Shauna Hadden decided to take the trip to Brazil from her home in Agawam, Mass., in May to visit her ex-husband, Donizete Machado, so that her 6-year-old daughter, Ava, could get to know her father, who had been deported from the U.S. for entering illegally, according to the Associated Press.

But when Hadden arrived in Brazil, she says she received a phone call from a friend warning her that Machado was threatening to keep their daughter from returning home to the U.S.

So Hadden decided not to visit her ex-husband and took Ava to another part of Brazil. But Machado’s lawyer claimed that Hadden had never intended to visit him — and filed for the mother and daughter’s passports to be seized by the Brazilian government.

“That’s when [Machado] said to me, you’re in my place now, things are going to change, it’s my way now,” Hadden told TODAY while she was still trapped in Brazil.

On July 6, she posted on a Facebook page she had made called "Trapped in Brazil": “I have no ill will towards Brazil or Ava's father. We just want to come home. Our passports were illegally seized by the Brazilian government.

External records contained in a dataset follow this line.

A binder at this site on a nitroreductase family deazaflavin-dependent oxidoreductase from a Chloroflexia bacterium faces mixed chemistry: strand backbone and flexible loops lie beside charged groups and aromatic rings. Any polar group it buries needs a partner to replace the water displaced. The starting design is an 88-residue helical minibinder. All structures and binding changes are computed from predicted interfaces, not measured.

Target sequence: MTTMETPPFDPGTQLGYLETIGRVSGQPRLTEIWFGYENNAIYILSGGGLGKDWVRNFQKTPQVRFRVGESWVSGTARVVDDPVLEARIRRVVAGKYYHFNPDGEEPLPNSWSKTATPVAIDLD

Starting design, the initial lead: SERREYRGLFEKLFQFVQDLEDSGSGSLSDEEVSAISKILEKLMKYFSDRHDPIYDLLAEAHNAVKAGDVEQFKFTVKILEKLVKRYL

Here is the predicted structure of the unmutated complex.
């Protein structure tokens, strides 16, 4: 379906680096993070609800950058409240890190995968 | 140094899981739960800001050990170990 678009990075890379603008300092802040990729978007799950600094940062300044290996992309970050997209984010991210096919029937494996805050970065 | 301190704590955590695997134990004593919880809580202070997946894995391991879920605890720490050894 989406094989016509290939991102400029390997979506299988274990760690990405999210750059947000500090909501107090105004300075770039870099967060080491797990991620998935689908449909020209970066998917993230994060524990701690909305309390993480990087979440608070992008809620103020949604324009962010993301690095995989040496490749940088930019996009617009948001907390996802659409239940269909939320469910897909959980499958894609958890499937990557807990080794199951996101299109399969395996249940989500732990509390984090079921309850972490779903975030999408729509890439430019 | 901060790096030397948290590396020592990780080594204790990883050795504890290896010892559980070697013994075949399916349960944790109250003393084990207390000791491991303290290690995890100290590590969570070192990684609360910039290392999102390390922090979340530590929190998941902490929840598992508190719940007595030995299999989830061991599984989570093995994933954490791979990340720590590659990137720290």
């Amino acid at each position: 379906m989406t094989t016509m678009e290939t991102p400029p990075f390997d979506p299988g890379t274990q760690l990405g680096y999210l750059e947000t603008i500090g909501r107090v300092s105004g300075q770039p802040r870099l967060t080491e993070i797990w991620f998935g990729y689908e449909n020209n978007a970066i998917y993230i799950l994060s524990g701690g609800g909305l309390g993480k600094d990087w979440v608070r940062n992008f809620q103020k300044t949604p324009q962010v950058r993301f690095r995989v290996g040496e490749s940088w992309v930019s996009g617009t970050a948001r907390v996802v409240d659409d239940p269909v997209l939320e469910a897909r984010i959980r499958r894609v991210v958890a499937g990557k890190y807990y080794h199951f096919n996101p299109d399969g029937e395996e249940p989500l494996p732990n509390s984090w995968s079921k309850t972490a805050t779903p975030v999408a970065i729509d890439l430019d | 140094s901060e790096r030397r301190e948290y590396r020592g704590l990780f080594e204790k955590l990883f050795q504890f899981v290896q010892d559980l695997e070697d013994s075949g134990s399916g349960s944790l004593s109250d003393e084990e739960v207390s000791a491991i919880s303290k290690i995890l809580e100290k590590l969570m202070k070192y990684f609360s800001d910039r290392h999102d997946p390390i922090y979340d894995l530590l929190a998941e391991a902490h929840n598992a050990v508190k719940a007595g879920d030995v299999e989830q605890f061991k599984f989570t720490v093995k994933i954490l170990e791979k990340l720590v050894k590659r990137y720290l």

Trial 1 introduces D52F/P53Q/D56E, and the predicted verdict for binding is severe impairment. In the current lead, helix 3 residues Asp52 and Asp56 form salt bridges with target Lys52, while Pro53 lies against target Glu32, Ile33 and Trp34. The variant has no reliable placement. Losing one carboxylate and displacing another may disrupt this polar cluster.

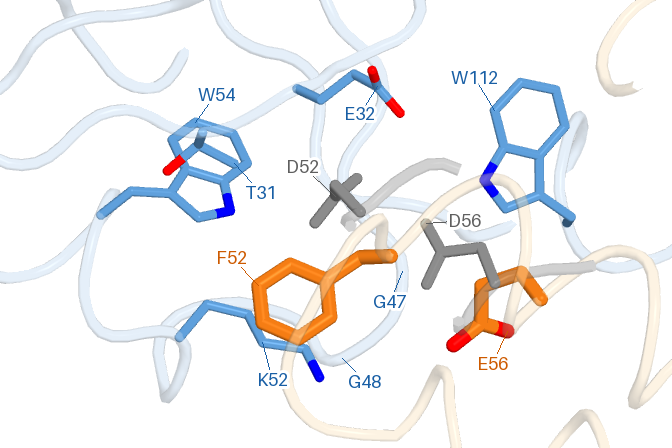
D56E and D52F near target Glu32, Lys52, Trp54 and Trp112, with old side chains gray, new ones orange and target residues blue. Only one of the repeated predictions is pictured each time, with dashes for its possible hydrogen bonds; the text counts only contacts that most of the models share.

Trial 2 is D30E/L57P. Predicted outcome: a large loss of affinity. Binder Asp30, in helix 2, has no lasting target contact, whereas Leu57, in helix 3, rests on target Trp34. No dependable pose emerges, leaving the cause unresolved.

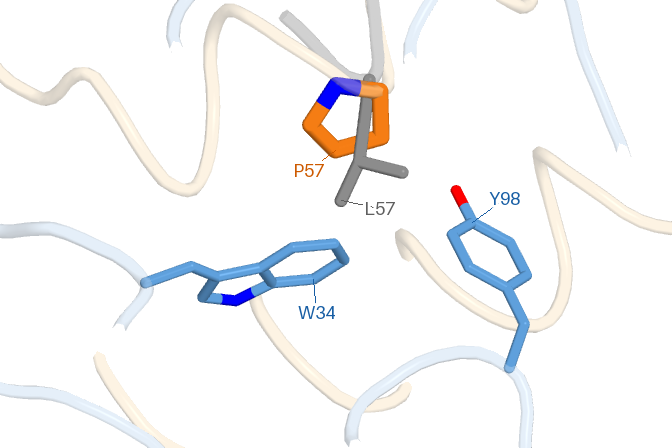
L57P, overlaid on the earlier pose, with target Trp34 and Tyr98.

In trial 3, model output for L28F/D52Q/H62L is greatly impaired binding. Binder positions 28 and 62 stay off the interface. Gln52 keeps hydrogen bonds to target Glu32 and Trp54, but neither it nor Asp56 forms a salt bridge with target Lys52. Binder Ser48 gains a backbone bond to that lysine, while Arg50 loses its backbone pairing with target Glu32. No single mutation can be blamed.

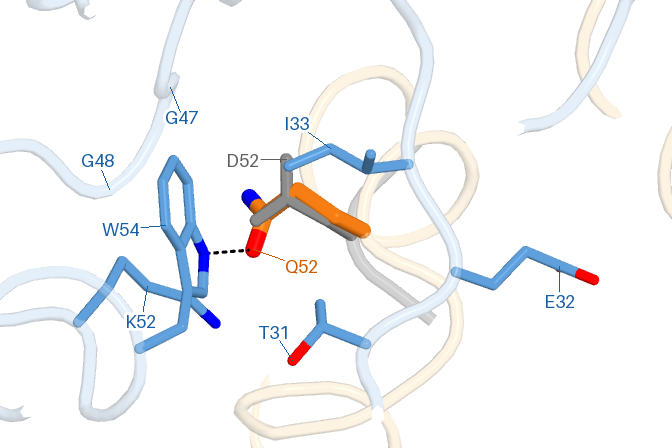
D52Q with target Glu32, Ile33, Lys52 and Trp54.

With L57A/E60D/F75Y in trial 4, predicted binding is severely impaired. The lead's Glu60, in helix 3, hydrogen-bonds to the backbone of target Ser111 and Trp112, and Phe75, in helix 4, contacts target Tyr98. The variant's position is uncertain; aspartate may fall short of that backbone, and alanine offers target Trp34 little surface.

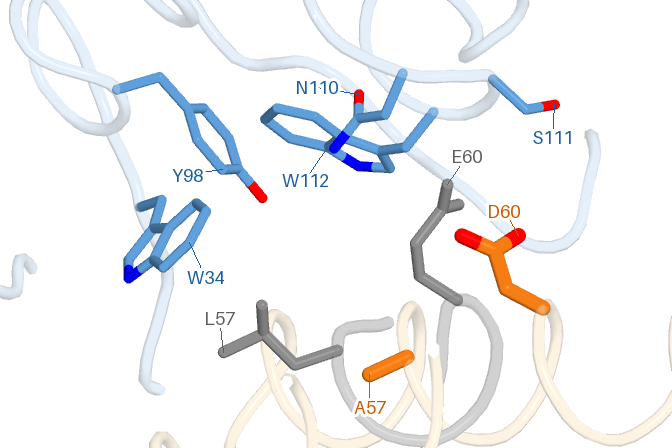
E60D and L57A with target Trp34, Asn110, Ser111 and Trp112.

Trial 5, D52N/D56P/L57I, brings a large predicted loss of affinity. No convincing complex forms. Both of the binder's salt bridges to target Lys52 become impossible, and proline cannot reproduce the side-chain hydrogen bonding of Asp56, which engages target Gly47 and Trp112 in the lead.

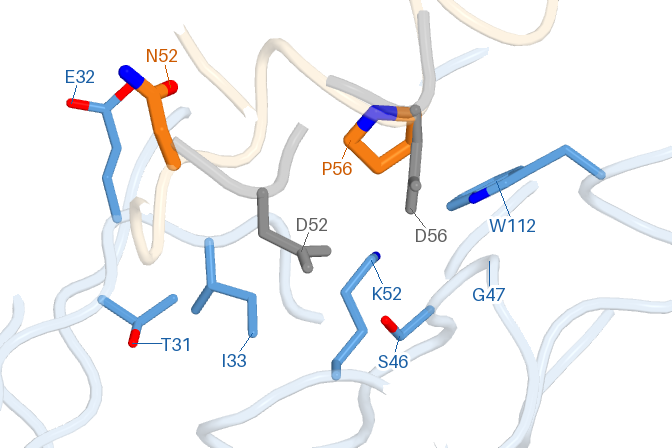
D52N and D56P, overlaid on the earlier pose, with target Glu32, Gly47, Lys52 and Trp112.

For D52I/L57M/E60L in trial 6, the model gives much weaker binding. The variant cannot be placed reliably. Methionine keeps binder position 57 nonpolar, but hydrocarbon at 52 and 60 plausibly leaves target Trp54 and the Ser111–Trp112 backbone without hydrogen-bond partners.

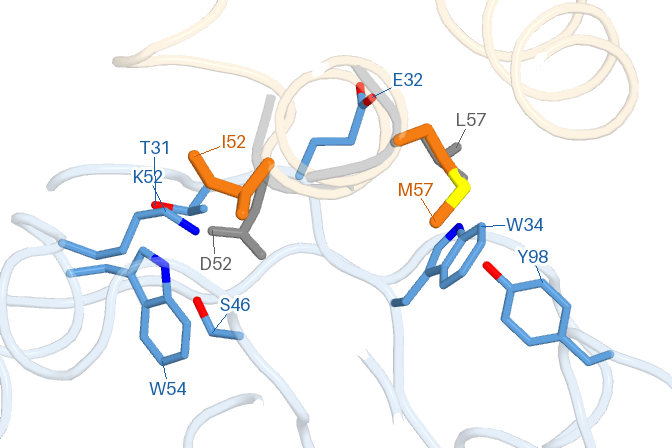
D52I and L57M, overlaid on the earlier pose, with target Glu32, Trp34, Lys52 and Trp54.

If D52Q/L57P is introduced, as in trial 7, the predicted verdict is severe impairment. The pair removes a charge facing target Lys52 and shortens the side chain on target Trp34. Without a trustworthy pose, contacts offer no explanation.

I am not a criminal and committed no crimes.”

Massachusetts Congressman Richard Neal said on his Facebook page on Friday that he worked with the American Embassy in Brazil in an effort to get the Massachusetts natives home. “They should be allowed to return home immediately,” he said in a statement in early July.

On July 10 Hadden shared the news that the Brazilian federal regional judge had ruled to return the two passports and take mother and daughter off the no-fly list. Almost two months after arriving in Brazil for what was only supposed to be a three-week trip, Hadden was able to announce on the Facebook page on Friday, “We are home!!!!!! Love you all thank you all.”

On the TODAY show Sunday, Hadden also thanked those who covered her overseas struggle, “If I didn’t get the media involved, I’d still be in Brazil right now.”